Natural selection may contain a key to helping companies develop faster, as well as more efficiently and singlemindedly. So concludes James Hines, a senior lecturer in MIT’s Sloan School of Management, after spending two years testing analogies between the behavior of organizations and the evolution of biological species.
The parallels between organizations and organisms are striking, Hines maintains. As a prerequisite for evolution, for example, an entity has to be able to pass on a basic unit of information that initiates a stream of actions. In organisms this unit is the gene. “But corporations also have something that produces a stream of actions,” Hines says, “and that’s a policy.” By policy he means any rule about how decisions are made-such as “We will raise prices when inventories are low, and lower prices when inventories are high.” Every organization has a large genome of such policies-hundreds or thousands of them, both formal and informal-that govern their success in the marketplace.
In much the same way that genes are inherited through reproduction, policies are inherited through learning.

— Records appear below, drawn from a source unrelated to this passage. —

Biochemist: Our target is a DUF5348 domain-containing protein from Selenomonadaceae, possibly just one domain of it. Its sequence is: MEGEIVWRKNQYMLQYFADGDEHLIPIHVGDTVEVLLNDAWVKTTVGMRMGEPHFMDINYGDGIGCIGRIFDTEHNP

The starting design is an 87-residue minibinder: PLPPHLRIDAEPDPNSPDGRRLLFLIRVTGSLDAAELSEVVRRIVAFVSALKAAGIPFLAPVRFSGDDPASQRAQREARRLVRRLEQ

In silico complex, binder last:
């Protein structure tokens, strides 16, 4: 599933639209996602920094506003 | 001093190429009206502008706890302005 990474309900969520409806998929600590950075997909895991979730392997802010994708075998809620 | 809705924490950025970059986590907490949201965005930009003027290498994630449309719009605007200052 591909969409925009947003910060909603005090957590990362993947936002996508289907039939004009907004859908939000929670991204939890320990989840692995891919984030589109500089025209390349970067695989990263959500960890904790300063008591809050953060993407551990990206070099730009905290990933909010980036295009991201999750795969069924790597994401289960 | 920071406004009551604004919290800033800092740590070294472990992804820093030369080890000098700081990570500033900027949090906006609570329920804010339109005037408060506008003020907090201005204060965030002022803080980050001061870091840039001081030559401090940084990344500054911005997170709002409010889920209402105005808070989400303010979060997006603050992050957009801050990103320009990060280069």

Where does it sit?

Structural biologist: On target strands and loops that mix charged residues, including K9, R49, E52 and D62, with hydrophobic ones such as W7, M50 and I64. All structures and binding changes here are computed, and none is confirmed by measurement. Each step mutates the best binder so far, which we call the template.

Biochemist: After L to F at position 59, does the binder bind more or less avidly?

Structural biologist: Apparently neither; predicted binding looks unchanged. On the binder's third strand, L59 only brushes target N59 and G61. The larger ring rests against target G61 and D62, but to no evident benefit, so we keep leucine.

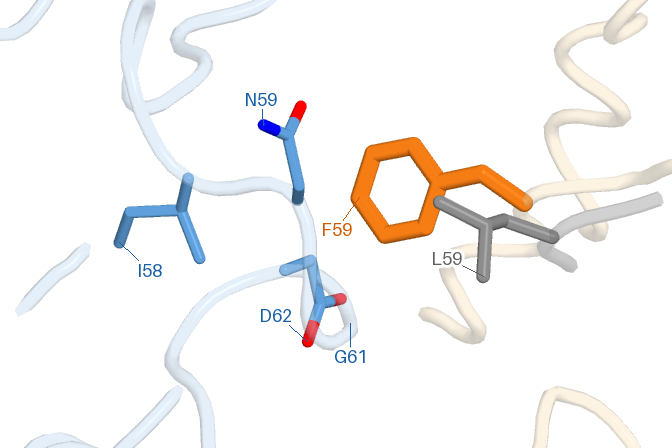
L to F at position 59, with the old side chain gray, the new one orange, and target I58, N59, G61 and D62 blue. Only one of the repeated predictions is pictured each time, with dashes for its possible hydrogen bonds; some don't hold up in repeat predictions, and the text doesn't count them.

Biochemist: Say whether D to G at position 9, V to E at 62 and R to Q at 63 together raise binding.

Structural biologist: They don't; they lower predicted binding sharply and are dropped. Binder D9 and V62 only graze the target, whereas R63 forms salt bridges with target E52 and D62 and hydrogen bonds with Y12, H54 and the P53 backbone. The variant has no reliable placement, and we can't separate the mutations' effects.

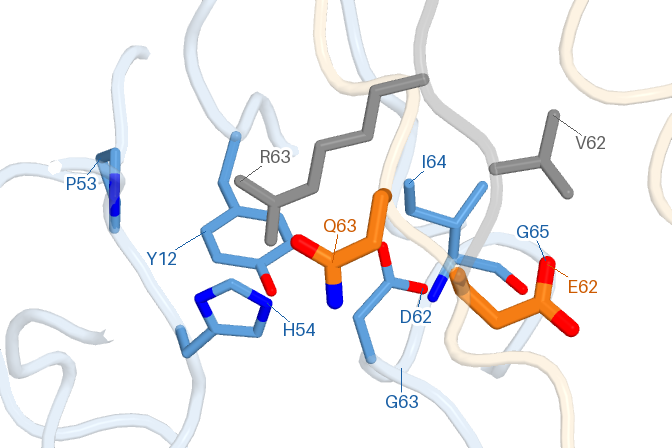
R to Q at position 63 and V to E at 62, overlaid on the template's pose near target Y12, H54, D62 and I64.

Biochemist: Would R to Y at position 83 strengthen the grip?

While organizations foster learning in a number of ways, says Hines, “the most powerful mechanism is hierarchy”: ideas and bits of ideas are handed down from superiors and combined with the concepts that underlings already carry in their heads. It is through this process that companies both perpetuate certain traits, such as a nurturing or a hard-hearted culture, and gradually develop and change.
The trouble with corporate evolution, however, is its haphazardness. In nature, reproduction offers organisms a simple and reliable way of passing on their genes, which are then evaluated with an unmistakable “fitness function,” or criterion for success-namely, survival. In contrast, members of organizations are often unclear about what policies lead to success and about who among them carries the winning genes. In short, says Hines, “people don’t know who to learn from.”
But Hines is working on a solution. Taking a cue from a branch of computing known as genetic algorithms-wherein software “evolves” toward a goal through constant recombination and reevaluation-he has devised a series of steps that he hopes will allow organizations to seize control of their destiny. First the managers must decide on the fitness function for their company; they pick a goal or several goals, such as higher quality or higher profits or a more pleasant work environment. Then, says Hines, “to direct evolution, a company has to direct who learns from whom, in the same sense that plant and animal breeders have to determine who breeds with whom.” A good way to do this is by promoting people strictly on the basis of achievements that directly advance the organization’s goals. Thus, no matter where you are in the hierarchy, you know that learning from your boss will help you rise up the corporate ladder-and that whatever helps your ascent also helps the company.
The next step is recombination. This happens in organisms when the chromosomes from two parent cells “cross over,” mixing and matching the traits of separate individuals. In an organization, the personnel would be periodically reshuffled; members of one division or design team would be traded with members of another, allowing the best policies to disseminate and to recombine with other ideas in beneficial ways. This practice may sound disruptive, but Hines is quick to suggest an upside: “While you lose the trust that might have built up between the five people on a team, you also lose any animosity. And in time you’ll build camaraderie among 50 people instead of just 5.”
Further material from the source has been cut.